In our report to parliament Local government entities: 2017–18 results of financial audits (Report 18: 2018–19), we discussed the importance of the cash expense cover ratio. This ratio compares a council’s unrestricted cash balance with its total payments for operating and financing activities. It represents the number of months the council can continue operating based on current monthly expenses, without revenue inflows.
Better practice suggests a forecast cash expense cover ratio of greater than three months is adequate when operating under business‑as‑usual conditions, to act as a buffer for unexpected contingencies. But current circumstances are far from business as usual. For many councils, COVID‑19 may result in a loss of revenue from key sources while incurring unplanned spending in response to community needs. This may have a significant impact on councils’ cash flows and cash reserves.

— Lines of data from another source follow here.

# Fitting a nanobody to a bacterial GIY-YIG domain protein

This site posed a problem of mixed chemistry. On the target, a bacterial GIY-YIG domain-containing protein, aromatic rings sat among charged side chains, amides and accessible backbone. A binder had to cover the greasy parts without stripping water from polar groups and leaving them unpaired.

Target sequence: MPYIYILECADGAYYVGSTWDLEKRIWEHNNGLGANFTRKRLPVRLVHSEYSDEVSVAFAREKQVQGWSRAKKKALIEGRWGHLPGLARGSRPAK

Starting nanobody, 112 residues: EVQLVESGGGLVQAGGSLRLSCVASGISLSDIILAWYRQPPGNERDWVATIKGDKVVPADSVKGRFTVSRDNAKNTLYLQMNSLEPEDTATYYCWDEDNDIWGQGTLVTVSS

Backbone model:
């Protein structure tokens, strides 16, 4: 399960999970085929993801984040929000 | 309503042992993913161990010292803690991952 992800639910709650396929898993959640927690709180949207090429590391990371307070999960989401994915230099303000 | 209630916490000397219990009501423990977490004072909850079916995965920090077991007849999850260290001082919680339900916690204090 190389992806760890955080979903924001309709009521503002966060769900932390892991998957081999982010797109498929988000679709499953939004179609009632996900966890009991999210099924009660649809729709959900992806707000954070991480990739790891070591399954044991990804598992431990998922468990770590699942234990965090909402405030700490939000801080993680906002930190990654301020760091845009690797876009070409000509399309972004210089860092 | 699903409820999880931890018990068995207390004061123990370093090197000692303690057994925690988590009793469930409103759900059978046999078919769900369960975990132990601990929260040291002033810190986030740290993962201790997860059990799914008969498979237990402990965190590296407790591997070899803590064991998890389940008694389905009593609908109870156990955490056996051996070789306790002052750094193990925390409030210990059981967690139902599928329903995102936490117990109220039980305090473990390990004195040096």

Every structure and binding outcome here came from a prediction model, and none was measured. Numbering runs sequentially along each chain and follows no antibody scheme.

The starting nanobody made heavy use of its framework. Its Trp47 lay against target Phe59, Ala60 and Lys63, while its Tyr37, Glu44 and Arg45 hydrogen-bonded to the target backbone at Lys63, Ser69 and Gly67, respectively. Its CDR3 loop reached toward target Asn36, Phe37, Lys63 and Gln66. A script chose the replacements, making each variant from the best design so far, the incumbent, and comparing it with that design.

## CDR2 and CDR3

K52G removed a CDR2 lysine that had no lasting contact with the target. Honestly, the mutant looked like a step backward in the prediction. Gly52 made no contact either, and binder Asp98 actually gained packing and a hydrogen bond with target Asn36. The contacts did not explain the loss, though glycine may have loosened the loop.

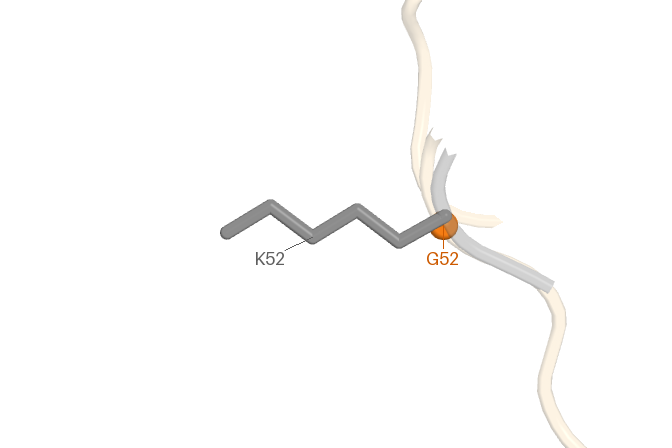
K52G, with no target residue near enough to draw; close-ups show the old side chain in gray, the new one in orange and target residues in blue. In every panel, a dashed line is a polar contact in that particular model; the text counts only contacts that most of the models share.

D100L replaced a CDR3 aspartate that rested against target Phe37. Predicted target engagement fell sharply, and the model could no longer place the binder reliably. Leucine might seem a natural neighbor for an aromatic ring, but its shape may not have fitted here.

During these unprecedented times, councils will need to make informed financial decisions. We encourage councils to:
- understand cash flows and their overall cash position, including their cash expense cover ratio, to maintain adequate cash reserves
- review costs to separate core/fixed costs from variable/discretionary spending, and identify savings or costs that they can defer
- perform short-term cash flow forecasts and use financial modelling to make informed decisions. They should frequently revisit cash flow forecasts to reflect changing circumstances
- consider adjusting service levels to manage costs. Our recent report Managing the sustainability of local government services (Report 2: 2019–20) highlights why this is important. We also have a simple cost value tool to help councils prioritise their actions
- revisit the timing of capital projects and reprioritise where necessary. Forecast the impact on short- and medium-term cash flows of bringing forward, or pushing back, major new works and asset replacements. There will be pros and cons of each approach
- model the impact of the various types of support/relief packages they are considering for their communities on their budgets. Councils should consider the longer‑term impacts of these measures, in particular rate freezes or payment relaxation measures
- identify and consider challenges and risks to rapid implementation of any community support packages they are offering
- ensure they regularly update councillors, executive leaders and audit committees as changing circumstances impact cash and budget positioning
- understand how their council-controlled entities are managing their cash flows. Each council should ensure it has appropriate oversight of their activities.
If skills are not readily available in-house, seek help. There are multiple avenues that councils can consult and obtain advice and tools from: Queensland Treasury Corporation; the Department of Local Government, Racing and Multicultural Affairs; Queensland Audit Office; and their internal auditors.
The financial impact of COVID-19 will last beyond the 2020 financial year. While understanding the short-term impacts is important, councils will also need to understand how the loss in revenue and any support packages offered to communities impact their long-term sustainability and their going concern assumptions for the remainder of the 2020 financial year and the 2021 budget.